One phrase shines through the layers of meaning in Peter’s words: “love covers over a multitude of sins.” He is talking about a community of people who gave received the great treasure of God’s grace and are called upon to steward that treasure by how they treat one another. This stewardship includes the kind of love capable of protecting others from themselves: love refuses to reveal the sinfulness of others. To publicly expose the sins of others indicates a lack of love.

Who will help me? In my shameful state I need a love that throws a garment over of my ugly nakedness—the nakedness I have put on display by my selfish, egotistical, controlling words and choices toward others. Who will protect me if not the members of my own family?

This week’s meditation is a quiet reflection and openness toward the Holy Spirit. He can help us explore the depth of our love toward others. We can simply ask him: Does my love cover other's sin?

There's a difference between excusing sin and covering it. Can I hold people—especially members of God’s family--accountable without exposing them?
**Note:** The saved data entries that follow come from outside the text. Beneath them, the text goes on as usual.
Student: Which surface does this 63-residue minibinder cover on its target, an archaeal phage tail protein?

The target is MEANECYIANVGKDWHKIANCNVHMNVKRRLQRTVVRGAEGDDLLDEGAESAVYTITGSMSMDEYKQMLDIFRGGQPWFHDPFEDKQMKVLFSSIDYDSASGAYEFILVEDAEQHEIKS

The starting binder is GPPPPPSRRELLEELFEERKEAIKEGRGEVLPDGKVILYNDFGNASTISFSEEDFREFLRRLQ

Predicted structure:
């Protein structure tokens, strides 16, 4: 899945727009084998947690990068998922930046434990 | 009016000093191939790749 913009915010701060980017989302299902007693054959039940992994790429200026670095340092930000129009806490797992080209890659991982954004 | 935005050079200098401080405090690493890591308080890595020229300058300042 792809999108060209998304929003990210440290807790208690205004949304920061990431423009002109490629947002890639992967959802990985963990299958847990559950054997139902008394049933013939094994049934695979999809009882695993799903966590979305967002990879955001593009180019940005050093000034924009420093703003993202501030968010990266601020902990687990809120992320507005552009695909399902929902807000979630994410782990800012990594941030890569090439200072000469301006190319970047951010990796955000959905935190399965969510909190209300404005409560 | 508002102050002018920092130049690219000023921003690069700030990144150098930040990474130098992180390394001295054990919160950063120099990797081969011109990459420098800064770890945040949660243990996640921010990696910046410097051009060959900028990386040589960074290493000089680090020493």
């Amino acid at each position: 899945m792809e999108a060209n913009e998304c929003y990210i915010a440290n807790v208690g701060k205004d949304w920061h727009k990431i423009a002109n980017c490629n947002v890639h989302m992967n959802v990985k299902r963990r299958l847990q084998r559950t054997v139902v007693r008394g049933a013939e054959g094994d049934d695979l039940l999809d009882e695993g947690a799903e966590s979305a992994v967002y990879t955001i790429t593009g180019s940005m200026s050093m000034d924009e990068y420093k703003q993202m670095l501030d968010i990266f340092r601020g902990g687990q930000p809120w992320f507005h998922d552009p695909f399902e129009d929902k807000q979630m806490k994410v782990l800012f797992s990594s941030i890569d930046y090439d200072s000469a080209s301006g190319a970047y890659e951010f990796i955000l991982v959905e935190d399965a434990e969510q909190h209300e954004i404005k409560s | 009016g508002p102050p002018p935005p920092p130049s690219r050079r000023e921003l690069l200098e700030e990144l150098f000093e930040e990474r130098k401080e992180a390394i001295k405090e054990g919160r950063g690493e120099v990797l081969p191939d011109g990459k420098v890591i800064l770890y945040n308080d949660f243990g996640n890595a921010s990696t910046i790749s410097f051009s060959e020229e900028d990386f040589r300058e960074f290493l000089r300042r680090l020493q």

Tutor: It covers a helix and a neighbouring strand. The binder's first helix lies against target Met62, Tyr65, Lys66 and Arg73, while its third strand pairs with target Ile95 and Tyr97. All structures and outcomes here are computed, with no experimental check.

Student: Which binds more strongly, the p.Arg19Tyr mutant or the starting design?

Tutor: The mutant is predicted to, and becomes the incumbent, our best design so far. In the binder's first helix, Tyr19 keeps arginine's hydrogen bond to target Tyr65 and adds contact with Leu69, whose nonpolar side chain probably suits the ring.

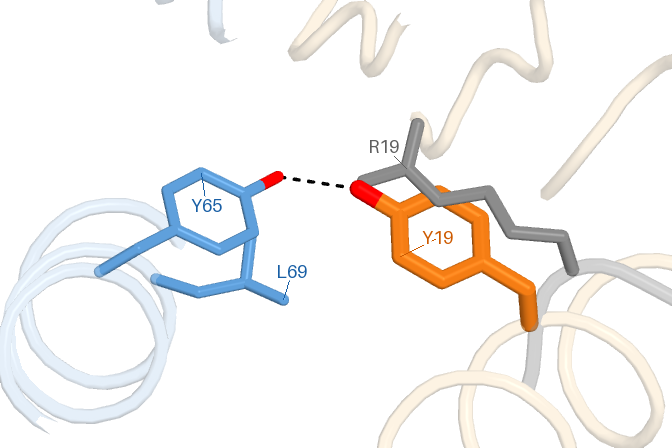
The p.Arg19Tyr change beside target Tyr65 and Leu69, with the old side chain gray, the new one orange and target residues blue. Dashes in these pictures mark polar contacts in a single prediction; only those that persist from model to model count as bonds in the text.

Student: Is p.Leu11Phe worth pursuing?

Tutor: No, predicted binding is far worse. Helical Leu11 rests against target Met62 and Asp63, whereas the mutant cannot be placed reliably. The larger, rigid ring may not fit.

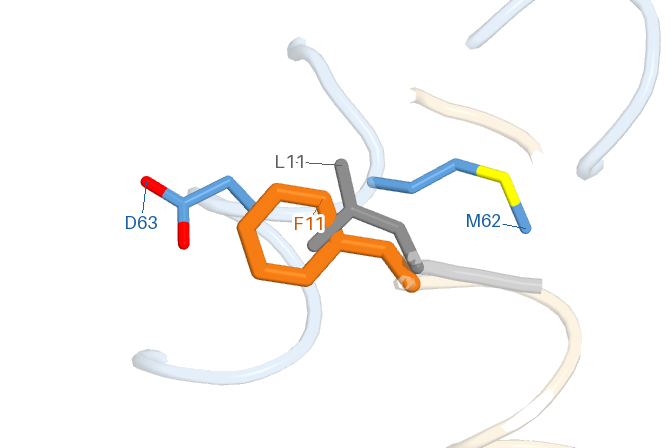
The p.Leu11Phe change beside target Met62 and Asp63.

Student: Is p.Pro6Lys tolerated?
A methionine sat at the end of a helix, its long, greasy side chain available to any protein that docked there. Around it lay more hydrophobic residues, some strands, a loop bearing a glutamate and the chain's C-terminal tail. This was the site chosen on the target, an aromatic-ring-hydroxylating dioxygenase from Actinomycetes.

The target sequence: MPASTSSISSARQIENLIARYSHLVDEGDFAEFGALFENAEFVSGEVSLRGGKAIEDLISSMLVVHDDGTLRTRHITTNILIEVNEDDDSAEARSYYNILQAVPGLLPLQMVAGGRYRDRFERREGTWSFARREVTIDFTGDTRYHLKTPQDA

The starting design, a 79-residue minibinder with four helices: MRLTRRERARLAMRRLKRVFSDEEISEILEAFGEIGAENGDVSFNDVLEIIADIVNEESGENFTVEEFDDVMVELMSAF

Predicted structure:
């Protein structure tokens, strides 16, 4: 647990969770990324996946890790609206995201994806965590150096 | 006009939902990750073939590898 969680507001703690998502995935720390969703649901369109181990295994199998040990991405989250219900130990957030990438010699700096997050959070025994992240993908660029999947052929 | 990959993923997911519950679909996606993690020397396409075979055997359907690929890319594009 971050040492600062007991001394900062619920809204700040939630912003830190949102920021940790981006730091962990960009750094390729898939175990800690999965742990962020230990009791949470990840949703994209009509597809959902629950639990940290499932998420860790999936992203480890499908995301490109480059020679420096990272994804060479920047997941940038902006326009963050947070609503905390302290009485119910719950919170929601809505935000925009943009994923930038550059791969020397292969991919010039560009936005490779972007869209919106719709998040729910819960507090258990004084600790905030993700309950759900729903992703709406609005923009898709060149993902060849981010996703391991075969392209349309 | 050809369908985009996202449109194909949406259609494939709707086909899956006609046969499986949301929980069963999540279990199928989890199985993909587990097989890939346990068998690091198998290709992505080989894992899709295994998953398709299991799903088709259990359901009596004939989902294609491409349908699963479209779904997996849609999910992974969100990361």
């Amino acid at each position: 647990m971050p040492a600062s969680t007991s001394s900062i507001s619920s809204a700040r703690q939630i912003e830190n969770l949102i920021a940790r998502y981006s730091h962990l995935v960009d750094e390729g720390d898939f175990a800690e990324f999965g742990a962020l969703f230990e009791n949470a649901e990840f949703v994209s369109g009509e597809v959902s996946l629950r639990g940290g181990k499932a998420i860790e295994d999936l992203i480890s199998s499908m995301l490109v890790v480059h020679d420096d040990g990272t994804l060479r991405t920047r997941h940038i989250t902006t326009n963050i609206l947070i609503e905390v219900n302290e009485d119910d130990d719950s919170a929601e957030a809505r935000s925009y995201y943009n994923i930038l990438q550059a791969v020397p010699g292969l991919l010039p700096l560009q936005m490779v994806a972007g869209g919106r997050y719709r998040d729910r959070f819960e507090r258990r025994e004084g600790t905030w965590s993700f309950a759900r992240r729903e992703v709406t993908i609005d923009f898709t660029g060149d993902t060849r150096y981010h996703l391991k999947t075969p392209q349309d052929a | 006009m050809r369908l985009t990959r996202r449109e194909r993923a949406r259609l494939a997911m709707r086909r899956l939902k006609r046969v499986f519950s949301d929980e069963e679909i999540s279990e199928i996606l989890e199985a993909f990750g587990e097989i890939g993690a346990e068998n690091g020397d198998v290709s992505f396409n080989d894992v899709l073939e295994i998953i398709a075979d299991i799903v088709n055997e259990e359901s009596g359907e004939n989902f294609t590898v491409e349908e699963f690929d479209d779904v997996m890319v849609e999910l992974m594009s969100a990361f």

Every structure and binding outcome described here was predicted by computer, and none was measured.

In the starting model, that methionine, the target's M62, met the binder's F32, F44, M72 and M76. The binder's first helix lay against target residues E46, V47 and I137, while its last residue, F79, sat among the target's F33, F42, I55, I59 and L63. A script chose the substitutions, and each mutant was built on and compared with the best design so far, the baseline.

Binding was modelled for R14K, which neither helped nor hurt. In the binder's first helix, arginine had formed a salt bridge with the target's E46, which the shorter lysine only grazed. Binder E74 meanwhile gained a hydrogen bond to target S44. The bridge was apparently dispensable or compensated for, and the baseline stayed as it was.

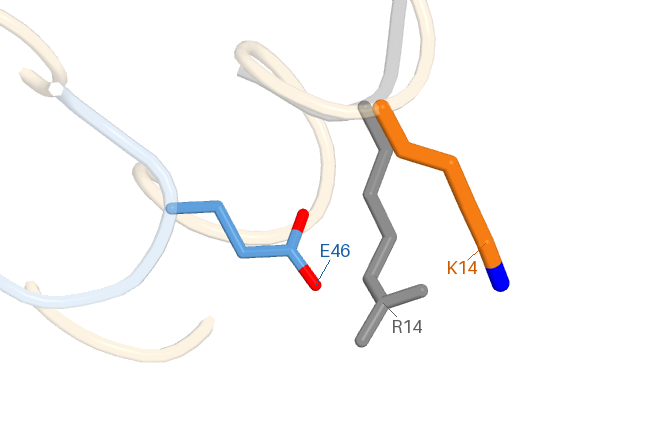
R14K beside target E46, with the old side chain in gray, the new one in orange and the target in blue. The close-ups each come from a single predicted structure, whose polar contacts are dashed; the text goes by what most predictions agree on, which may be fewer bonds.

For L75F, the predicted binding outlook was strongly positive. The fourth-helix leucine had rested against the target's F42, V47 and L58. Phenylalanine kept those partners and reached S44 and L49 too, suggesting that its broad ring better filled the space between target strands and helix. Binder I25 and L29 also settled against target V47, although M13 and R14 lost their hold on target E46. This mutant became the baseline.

Our call to steward God’s grace goes beyond our personal relationships and extends to everyone with whom the Father has a personal relationship. It means we learn to love others for simply no other reason than that the Father loves them. It means loving all the church. When I rail against the sins of the church I am simply demonstrating my lack of love for her.

We are each given a stewardship of grace. We can be like the man who foolishly held his one talent and chose not to multiply it. We can keep God’s grace to ourselves, or multiply God’s grace by extending it to others.

God So Loved The World--But Not Me

I know a guy who grew up in the kind of Christian home where going to the movies was considered sinful. The lure of forbidden fruit was strong: he longed to go to the movies and see exactly what was so wicked. The only thing that kept him from sneaking away to the theater was the nagging fear: what would happen to him if Jesus came back at the exact hour he was inside a movie theater?

I know another guy who was determined to never say “never” to God, because he was sure that God would enforce upon him the one thing he never wanted to do! I suggested that he tell the Almighty that he would never serve God in Hawaii, but my friend was not amused.

We carry conflicting ideas about God’s heart. With our heads we boldly believe that God is willing to pay any price for the redemption of mankind but with our hearts we cannot believe that God loves us personally. True, God “so loved the world” that he sent his Son to save us all, but loving the world doesn’t mean that God loves me.

Our theology allows for the love of God. Do our hearts allow it?

The answer does not come easily. Our hearts--each one of us--resist the idea that anyone could love us unconditionally. Married couples can remain together for years and still find themselves driven by the fear of rejection even though their spouse has demonstrated love time and again. Even in healthy, balanced families children have no real grasp of their parent’s love until they themselves become parents. Our insecurities run like subterranean rivers, watering our fears from below even when our surface life is filled with love and acceptance.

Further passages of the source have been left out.